#### Instructions to follow:
Filter this material down to the lines that hold "placed", copying each one.

Exercise data: Begin

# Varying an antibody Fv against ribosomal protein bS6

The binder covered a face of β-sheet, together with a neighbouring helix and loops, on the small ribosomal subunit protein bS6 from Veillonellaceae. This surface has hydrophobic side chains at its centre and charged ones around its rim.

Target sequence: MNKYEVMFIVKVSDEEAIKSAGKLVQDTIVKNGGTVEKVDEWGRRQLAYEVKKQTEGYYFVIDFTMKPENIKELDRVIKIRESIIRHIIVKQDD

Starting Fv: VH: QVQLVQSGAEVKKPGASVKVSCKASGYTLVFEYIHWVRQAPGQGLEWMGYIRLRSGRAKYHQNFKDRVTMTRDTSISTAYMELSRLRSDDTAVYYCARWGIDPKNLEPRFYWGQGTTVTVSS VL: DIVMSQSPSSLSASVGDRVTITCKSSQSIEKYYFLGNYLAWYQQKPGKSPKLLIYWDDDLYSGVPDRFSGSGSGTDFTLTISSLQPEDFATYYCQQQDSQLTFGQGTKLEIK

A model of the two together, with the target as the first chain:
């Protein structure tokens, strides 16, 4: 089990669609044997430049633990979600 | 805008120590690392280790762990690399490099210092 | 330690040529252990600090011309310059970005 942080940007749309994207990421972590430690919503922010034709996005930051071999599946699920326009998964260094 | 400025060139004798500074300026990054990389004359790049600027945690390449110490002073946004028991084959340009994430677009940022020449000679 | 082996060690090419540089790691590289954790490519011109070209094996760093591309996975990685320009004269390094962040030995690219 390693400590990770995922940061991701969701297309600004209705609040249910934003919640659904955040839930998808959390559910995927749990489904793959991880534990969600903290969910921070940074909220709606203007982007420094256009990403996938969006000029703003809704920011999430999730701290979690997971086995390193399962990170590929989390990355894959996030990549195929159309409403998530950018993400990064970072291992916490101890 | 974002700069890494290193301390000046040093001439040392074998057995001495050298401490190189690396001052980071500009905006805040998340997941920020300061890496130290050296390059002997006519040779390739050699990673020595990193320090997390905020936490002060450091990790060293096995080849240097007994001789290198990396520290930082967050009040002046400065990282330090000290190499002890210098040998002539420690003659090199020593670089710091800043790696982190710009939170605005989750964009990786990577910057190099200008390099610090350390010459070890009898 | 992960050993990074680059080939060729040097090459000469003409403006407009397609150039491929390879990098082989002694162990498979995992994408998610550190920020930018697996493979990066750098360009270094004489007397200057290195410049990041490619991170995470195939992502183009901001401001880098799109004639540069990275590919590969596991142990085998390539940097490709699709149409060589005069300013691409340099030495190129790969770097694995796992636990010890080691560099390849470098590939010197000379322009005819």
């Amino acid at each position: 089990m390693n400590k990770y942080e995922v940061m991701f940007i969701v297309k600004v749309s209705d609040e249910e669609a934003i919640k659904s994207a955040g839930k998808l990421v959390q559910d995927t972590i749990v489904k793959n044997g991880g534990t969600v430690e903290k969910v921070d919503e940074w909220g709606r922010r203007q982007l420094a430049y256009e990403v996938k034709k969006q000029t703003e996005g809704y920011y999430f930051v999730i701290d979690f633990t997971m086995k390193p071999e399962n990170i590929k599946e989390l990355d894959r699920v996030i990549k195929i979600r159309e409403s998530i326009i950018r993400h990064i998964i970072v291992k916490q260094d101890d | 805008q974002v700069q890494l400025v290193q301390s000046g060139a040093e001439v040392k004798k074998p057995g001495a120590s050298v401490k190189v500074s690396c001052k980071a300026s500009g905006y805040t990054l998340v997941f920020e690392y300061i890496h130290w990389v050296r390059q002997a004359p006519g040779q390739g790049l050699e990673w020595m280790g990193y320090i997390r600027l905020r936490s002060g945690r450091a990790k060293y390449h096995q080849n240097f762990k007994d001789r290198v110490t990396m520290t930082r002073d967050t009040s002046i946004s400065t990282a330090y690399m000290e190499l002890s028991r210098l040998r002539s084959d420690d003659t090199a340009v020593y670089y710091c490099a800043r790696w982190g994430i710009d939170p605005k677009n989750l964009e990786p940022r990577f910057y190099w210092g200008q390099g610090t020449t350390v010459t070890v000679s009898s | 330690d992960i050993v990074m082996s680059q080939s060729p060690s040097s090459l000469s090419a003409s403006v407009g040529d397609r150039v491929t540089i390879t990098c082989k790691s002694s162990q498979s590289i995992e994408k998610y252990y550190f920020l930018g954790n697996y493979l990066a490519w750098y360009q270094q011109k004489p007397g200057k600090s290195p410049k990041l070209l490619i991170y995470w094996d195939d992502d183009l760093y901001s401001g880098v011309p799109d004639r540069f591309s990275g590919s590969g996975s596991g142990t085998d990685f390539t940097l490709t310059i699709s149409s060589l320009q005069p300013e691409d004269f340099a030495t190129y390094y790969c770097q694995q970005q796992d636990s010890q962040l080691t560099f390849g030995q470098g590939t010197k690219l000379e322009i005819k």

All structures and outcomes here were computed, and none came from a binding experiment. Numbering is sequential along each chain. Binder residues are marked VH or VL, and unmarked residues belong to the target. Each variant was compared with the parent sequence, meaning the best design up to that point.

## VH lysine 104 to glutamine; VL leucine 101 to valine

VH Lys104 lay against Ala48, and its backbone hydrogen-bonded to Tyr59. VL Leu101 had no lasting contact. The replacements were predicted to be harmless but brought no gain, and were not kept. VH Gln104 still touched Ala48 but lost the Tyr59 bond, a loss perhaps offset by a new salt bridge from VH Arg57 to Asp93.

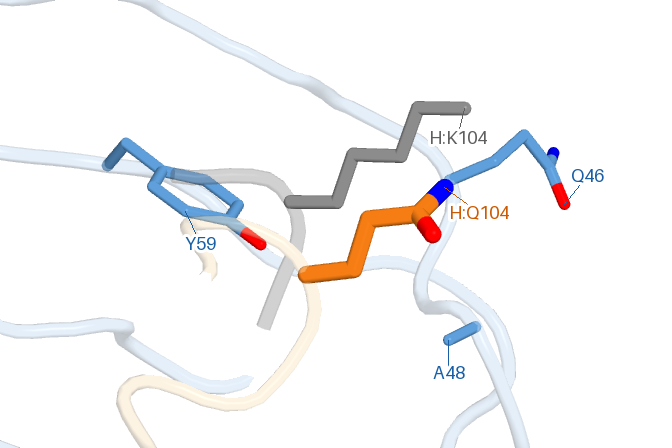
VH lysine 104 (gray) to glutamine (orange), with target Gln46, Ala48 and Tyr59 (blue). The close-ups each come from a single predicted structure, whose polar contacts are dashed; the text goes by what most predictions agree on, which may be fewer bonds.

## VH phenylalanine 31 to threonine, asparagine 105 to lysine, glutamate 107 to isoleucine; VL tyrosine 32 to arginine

Exercise data: End
Exercise data: Begin

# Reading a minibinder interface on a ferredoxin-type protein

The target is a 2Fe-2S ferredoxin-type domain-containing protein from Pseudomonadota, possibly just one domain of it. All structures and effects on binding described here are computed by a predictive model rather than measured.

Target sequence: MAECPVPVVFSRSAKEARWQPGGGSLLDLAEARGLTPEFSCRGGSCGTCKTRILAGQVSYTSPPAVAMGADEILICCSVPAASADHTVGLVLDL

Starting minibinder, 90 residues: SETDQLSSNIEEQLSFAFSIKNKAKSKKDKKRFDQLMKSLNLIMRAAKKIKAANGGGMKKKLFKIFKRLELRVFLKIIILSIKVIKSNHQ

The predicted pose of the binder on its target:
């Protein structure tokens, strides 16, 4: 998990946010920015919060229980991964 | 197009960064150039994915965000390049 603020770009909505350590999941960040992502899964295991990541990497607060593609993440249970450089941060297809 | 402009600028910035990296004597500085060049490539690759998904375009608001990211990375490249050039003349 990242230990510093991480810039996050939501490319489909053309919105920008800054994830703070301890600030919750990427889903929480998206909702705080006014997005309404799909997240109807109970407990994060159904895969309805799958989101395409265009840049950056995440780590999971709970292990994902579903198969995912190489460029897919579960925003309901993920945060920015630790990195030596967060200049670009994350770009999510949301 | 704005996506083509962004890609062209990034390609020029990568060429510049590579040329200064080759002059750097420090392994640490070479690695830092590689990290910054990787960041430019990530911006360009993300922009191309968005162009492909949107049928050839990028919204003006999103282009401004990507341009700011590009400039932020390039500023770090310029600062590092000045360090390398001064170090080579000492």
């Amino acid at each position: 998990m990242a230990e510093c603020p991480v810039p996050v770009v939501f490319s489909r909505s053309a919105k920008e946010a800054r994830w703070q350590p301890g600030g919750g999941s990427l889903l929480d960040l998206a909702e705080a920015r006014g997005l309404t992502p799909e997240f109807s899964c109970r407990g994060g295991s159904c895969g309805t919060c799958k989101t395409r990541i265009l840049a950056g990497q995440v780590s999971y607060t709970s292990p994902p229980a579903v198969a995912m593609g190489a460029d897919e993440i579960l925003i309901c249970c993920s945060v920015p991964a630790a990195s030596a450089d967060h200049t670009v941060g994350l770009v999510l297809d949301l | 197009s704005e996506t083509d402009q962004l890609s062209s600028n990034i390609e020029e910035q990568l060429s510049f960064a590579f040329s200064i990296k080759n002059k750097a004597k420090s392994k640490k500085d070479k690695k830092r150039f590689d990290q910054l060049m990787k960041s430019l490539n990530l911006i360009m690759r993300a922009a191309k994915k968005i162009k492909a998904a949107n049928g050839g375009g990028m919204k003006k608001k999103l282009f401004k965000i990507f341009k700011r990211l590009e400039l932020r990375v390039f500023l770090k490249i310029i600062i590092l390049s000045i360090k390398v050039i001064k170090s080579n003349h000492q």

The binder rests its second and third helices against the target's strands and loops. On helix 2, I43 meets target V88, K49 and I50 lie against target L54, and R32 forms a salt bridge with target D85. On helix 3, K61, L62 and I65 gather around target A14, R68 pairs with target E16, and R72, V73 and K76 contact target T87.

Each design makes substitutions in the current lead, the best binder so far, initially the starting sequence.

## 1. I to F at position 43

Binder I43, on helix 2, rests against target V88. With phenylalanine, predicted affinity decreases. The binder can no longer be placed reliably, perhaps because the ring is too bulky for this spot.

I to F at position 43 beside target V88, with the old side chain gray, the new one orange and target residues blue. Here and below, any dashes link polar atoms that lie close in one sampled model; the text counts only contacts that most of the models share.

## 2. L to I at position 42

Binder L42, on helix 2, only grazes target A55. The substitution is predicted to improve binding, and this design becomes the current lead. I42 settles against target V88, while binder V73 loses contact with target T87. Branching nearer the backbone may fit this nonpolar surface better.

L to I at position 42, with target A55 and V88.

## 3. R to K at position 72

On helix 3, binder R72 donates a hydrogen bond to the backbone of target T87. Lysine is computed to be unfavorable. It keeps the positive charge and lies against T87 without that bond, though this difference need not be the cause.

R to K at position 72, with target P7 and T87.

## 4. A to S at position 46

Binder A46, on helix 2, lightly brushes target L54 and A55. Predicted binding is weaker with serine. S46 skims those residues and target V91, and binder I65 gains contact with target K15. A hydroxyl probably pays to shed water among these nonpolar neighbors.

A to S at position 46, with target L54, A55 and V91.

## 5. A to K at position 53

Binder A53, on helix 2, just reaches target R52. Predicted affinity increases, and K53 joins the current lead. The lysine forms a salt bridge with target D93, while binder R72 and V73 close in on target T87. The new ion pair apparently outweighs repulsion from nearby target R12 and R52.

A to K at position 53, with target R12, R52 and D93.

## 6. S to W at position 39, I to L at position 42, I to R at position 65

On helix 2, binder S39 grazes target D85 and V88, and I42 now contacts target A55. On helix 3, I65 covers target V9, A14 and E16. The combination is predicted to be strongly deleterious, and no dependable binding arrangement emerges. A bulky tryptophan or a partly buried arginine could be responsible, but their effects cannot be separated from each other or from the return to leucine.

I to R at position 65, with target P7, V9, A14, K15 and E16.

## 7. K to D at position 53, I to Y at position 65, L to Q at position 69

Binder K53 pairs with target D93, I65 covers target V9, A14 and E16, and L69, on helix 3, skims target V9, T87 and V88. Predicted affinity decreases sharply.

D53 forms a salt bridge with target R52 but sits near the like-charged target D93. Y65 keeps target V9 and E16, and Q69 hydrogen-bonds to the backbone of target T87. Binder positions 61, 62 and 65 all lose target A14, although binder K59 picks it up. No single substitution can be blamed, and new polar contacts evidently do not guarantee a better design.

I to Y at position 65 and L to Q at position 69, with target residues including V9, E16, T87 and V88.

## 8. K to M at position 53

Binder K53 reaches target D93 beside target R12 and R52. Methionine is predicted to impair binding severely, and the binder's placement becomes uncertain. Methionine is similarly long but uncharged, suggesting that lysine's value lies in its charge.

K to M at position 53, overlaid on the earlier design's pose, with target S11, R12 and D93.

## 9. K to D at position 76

Exercise data: End
Exercise data: Begin

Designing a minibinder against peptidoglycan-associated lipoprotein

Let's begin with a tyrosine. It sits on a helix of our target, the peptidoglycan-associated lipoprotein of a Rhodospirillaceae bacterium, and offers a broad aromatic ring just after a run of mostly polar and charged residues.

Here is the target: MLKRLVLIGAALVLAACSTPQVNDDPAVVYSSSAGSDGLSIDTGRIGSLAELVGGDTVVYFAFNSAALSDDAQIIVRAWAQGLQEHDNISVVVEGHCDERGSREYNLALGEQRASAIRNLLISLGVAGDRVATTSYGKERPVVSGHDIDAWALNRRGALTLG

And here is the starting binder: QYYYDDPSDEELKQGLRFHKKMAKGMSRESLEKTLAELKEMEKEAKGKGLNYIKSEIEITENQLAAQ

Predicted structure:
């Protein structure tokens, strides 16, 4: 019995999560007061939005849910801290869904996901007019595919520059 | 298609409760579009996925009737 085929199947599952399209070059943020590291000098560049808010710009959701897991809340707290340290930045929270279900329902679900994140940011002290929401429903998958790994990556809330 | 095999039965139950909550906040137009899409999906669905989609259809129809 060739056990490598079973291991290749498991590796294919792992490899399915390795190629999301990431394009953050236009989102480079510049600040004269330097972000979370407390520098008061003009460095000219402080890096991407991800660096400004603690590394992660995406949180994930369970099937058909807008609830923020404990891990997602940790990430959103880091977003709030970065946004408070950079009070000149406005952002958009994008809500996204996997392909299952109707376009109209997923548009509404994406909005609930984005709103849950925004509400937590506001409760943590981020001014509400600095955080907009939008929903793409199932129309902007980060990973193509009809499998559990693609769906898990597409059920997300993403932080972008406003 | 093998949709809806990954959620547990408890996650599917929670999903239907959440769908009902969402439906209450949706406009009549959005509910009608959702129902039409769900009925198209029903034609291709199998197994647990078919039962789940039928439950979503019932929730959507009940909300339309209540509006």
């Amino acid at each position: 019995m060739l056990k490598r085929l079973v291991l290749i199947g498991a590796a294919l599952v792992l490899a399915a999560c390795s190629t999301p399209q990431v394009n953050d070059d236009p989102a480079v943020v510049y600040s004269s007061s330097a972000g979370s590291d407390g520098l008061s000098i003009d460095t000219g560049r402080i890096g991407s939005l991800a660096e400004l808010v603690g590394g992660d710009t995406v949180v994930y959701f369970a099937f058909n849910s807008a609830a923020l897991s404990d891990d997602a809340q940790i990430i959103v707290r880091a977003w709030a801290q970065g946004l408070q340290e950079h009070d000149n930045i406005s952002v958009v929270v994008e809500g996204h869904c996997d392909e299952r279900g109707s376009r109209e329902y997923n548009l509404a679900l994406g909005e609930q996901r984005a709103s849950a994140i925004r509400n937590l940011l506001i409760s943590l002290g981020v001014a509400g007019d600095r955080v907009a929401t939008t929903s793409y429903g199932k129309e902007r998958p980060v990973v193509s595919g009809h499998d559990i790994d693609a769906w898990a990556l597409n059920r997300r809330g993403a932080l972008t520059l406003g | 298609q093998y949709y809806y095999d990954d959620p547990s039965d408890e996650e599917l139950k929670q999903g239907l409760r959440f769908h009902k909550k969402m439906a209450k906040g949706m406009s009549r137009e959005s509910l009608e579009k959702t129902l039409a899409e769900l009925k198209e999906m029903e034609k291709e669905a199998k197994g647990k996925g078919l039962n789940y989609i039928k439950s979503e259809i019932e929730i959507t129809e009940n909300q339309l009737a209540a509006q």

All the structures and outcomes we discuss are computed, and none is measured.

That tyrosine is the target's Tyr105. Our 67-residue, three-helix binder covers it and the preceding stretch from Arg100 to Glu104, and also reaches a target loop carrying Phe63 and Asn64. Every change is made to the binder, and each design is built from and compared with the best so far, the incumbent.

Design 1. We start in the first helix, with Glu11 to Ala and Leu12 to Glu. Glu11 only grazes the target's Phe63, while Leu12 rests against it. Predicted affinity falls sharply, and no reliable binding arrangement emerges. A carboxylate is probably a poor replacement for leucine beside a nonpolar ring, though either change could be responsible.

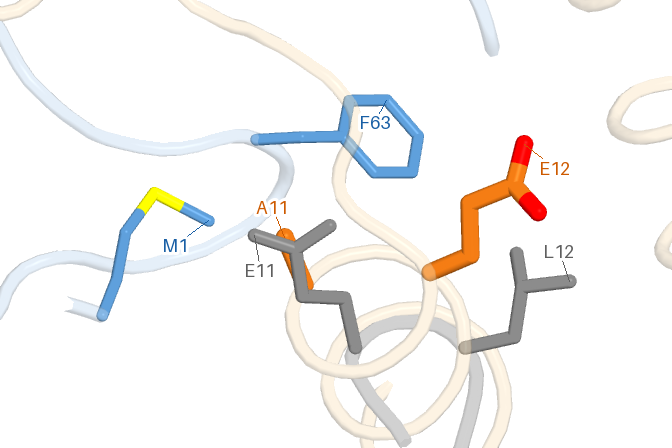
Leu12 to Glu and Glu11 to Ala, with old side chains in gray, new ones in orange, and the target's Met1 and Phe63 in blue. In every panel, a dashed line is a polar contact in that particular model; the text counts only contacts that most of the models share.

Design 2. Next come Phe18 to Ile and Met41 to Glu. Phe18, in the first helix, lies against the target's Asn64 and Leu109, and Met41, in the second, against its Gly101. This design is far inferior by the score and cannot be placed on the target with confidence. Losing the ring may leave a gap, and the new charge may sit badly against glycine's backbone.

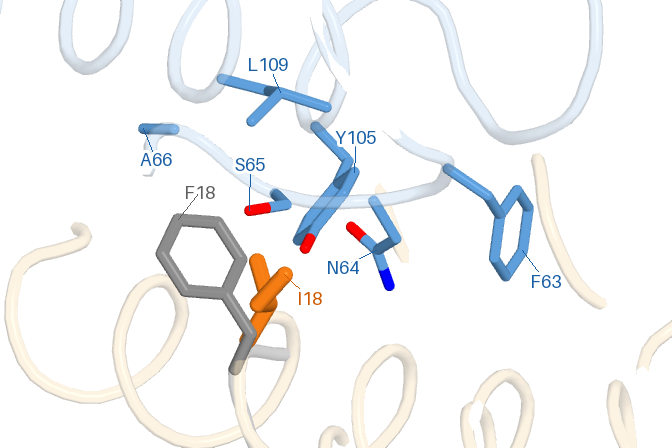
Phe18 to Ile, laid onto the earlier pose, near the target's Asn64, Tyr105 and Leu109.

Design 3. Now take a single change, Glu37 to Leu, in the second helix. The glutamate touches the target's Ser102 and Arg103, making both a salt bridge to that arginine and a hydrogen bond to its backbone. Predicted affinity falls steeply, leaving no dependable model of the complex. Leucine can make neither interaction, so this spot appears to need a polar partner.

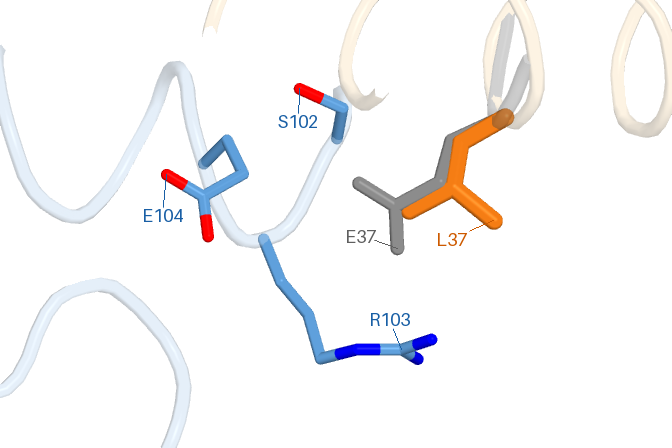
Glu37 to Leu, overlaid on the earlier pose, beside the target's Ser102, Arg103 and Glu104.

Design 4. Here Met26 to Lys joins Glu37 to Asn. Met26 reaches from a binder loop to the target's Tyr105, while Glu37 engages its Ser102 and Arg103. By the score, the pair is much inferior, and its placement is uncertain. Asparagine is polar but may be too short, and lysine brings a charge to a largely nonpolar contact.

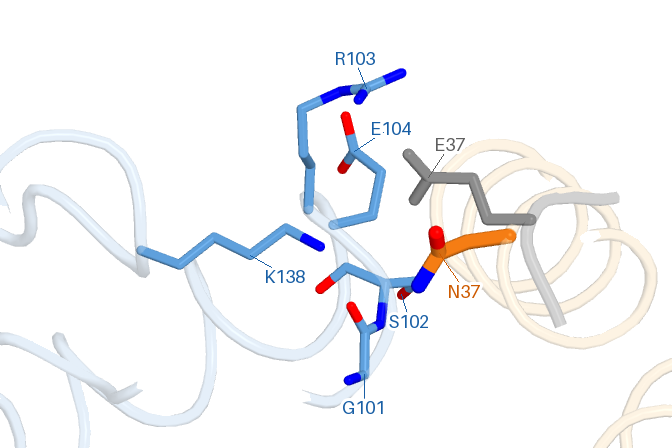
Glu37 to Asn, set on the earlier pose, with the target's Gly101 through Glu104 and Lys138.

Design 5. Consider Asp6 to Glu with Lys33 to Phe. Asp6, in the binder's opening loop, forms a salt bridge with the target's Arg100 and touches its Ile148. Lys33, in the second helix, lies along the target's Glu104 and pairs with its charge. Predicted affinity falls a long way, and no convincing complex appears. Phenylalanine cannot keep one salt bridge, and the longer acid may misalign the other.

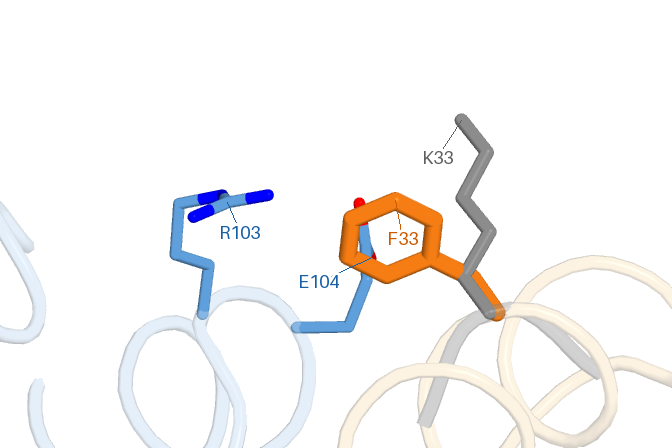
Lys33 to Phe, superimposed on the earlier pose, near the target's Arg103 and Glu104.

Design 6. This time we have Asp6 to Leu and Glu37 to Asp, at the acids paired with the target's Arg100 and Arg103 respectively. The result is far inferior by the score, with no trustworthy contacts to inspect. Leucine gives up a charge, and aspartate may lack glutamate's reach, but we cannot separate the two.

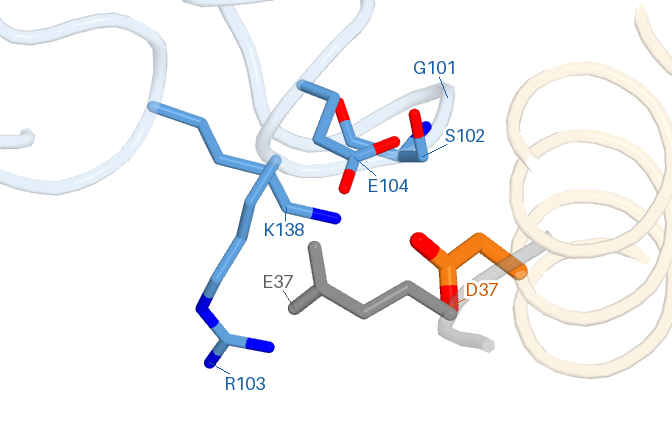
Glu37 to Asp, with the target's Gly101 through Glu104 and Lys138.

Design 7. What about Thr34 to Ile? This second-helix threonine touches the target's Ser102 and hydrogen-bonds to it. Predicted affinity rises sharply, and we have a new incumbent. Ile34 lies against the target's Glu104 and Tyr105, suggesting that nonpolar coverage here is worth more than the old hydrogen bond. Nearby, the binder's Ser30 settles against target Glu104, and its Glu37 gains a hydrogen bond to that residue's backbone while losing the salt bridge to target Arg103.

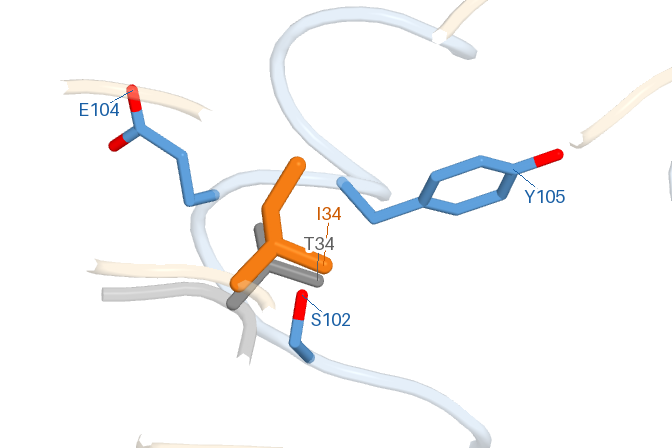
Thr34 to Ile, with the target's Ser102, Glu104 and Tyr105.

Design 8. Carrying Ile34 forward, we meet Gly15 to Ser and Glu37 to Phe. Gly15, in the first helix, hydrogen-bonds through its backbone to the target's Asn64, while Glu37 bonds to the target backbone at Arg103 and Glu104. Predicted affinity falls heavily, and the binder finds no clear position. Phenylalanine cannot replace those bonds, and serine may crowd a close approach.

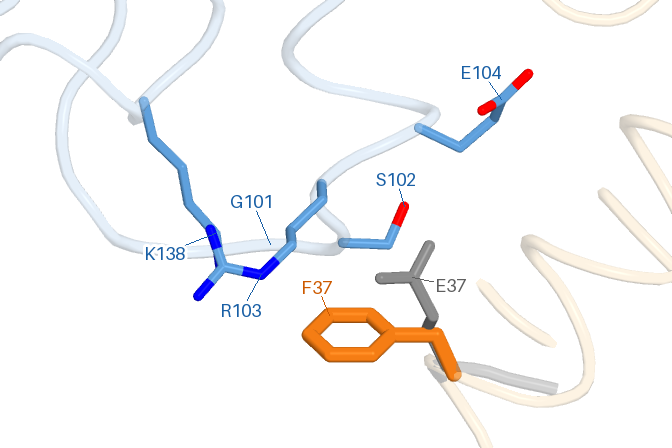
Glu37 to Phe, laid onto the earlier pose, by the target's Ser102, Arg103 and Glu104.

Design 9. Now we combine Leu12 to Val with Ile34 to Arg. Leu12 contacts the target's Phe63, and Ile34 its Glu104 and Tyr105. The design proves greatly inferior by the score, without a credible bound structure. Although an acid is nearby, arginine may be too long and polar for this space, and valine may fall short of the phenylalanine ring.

Exercise data: End

#### Result of this task:
Binder I43, on helix 2, rests against target V88. With phenylalanine, predicted affinity decreases. The binder can no longer be placed reliably, perhaps because the ring is too bulky for this spot.
Design 2. Next come Phe18 to Ile and Met41 to Glu. Phe18, in the first helix, lies against the target's Asn64 and Leu109, and Met41, in the second, against its Gly101. This design is far inferior by the score and cannot be placed on the target with confidence. Losing the ring may leave a gap, and the new charge may sit badly against glycine's backbone.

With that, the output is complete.